Provide adequate training to equip lone workers with invaluable knowledge and essential skills to minimise risks. You can find help from accredited training providers that can tailor programmes to suit your unique requirements, nature of work, and team size and experience levels.

Common types of workplace training programmes can include:

  • Situational awareness – identify threats and stay alert
  • Conflict management and de-escalation techniques for diffusing tension
  • Self-defence tactics if danger is imminent
  • Emergency first aid – manage injuries until help arrives
  • Safety device operation – usage of alarms, apps and other tools provided.

Additionally, develop clear policies that are regularly communicated on topics like:

  • Securing worksites and vehicles
  • Seeking help for dangerous jobs
  • Steps for safe remote working or driving
  • Knowing when to withdraw and abandon an unsafe situation

Of course, it’s imperative that workers follow the expected protocols to the letter, and if they are not, you are to take prompt action. While it’s likely that most accidents will be caused by external factors, make sure that you have processes in place for deviation or negligent behaviour.

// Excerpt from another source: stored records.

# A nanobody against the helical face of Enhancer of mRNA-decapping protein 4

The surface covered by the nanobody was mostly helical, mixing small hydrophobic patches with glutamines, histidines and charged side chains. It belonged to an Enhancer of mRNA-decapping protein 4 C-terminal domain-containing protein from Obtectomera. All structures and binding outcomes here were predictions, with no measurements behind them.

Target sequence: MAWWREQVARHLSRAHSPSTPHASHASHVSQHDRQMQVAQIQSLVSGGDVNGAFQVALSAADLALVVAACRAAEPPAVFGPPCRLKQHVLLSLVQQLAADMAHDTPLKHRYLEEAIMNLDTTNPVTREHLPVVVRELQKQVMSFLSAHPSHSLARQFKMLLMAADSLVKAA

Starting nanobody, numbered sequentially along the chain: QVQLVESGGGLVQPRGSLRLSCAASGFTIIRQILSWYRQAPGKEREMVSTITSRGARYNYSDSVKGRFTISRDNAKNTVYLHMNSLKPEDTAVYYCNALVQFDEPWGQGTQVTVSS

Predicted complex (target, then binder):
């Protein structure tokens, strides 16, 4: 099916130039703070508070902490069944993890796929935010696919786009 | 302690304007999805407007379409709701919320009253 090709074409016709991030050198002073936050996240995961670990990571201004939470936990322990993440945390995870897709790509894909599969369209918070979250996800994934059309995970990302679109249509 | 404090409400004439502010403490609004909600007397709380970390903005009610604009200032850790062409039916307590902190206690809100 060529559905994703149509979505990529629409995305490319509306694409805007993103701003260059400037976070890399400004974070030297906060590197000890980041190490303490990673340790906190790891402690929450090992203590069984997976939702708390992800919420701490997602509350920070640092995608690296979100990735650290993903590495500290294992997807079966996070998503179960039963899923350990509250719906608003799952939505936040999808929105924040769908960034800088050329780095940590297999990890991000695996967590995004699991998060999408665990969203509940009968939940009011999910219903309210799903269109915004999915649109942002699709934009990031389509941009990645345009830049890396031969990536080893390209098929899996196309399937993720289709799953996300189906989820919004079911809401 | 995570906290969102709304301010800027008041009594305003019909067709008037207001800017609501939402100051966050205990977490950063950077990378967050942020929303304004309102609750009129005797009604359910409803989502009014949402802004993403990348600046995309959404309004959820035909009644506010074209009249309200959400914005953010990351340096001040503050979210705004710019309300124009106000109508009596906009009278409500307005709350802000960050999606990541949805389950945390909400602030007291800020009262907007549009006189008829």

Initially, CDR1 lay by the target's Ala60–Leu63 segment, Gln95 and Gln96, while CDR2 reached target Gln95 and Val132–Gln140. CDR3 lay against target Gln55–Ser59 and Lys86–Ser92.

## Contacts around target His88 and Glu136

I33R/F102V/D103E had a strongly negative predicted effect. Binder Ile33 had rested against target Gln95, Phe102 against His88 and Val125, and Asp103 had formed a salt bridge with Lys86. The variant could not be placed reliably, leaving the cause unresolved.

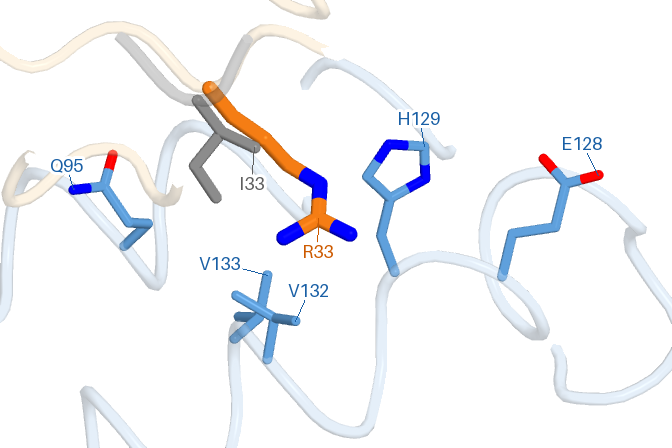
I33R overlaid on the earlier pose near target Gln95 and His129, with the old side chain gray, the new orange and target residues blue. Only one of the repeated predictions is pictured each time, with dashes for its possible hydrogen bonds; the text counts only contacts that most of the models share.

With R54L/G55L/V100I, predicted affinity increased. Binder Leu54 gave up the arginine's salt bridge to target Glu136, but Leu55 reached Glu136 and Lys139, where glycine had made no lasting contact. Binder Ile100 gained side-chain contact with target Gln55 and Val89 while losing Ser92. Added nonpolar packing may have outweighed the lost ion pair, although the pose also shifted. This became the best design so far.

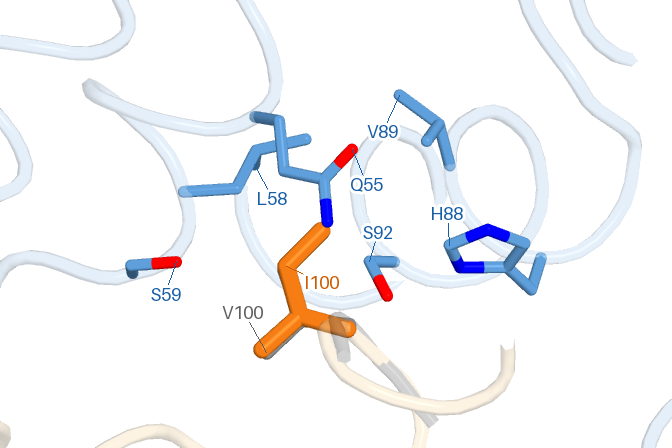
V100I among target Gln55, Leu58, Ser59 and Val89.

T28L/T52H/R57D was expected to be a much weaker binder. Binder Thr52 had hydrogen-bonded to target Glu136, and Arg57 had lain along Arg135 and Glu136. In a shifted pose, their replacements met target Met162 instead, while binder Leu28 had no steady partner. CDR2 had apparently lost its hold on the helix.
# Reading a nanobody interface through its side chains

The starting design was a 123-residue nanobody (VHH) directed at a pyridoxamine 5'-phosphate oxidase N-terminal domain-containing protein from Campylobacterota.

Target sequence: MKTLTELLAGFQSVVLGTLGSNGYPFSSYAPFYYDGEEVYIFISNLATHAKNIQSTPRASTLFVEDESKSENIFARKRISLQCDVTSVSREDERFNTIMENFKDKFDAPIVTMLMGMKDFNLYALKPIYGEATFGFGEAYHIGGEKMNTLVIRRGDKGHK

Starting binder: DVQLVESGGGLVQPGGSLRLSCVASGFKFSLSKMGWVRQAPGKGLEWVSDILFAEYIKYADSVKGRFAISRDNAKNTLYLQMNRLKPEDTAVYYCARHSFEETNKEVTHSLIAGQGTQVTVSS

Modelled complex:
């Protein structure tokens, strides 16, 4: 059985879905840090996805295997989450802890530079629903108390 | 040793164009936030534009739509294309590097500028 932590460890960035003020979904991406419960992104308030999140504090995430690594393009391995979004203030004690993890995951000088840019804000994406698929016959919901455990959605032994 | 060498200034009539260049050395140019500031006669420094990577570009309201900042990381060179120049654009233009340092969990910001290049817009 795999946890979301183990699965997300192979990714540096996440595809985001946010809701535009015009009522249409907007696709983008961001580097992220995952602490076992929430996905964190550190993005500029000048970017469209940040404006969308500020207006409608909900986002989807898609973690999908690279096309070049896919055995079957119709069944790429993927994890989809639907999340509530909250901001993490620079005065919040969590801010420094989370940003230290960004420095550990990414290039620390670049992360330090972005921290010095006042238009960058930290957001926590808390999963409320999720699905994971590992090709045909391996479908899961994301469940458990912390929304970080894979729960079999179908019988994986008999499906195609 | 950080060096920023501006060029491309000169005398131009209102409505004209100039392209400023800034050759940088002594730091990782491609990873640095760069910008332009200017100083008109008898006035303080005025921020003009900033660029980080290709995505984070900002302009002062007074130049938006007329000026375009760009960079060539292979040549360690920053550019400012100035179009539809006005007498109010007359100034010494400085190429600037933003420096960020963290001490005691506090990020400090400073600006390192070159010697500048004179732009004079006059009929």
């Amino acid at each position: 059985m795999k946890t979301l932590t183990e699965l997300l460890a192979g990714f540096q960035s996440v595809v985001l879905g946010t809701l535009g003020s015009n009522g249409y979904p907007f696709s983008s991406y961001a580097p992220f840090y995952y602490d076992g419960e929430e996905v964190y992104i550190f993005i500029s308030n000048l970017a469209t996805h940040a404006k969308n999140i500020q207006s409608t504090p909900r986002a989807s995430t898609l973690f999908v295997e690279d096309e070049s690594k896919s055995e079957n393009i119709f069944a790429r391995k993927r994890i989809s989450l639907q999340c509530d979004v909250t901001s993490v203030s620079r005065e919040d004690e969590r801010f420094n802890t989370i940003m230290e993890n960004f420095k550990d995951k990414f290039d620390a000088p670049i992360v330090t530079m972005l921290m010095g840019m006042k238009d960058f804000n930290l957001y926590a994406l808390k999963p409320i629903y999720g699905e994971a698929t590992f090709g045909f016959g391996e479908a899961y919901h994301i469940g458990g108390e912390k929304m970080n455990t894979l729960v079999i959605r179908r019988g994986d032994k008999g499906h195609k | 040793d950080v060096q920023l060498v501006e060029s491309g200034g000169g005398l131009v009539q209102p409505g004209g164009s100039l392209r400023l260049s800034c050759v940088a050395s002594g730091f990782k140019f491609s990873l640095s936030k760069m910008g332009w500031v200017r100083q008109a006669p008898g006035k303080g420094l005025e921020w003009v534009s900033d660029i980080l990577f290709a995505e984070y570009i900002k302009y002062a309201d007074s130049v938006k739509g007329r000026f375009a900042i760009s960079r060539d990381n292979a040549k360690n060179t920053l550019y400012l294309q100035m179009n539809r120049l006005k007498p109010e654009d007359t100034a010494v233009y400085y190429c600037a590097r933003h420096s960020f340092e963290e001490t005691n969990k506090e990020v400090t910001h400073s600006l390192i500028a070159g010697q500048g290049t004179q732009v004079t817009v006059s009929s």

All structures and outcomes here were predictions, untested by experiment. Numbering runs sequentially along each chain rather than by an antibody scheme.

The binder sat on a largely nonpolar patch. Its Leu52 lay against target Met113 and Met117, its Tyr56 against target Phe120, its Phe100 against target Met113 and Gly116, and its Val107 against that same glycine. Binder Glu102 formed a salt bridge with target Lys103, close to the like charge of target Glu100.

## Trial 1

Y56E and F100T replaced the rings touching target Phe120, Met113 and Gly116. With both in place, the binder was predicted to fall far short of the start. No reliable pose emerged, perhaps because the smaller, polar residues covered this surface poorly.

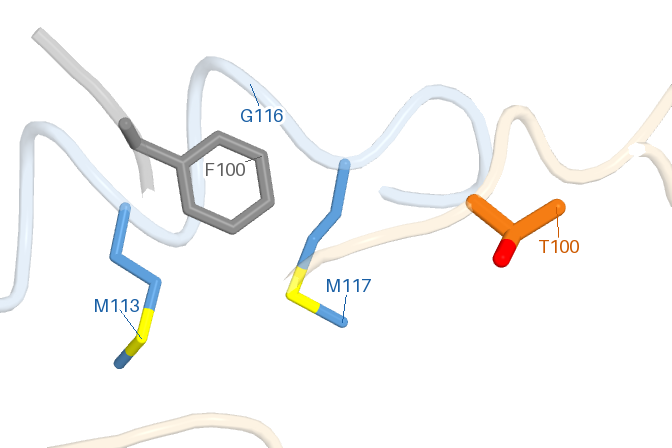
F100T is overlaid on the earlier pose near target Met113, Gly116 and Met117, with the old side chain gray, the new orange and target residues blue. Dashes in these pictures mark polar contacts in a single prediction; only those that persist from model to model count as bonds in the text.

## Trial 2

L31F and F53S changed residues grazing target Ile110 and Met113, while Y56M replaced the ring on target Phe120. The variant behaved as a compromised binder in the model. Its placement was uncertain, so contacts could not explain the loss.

Insurance and Legal Obligations

Despite precautions, incidents can still occur. Have adequate employers’ liability insurance in place to cover compensation claims from injured lone workers. Understand your legal duties – if found negligent in protecting workers, individuals could pursue a workplace injury claim and you may be fined for breaching health and safety laws.

By proactively identifying and controlling risks, and providing training, emergency backup and insurance coverage, employers can fulfil their responsibilities in safeguarding more vulnerable lone workers. Stay vigilant and regularly review procedures to enable early action on any emerging hazards or concerns raised.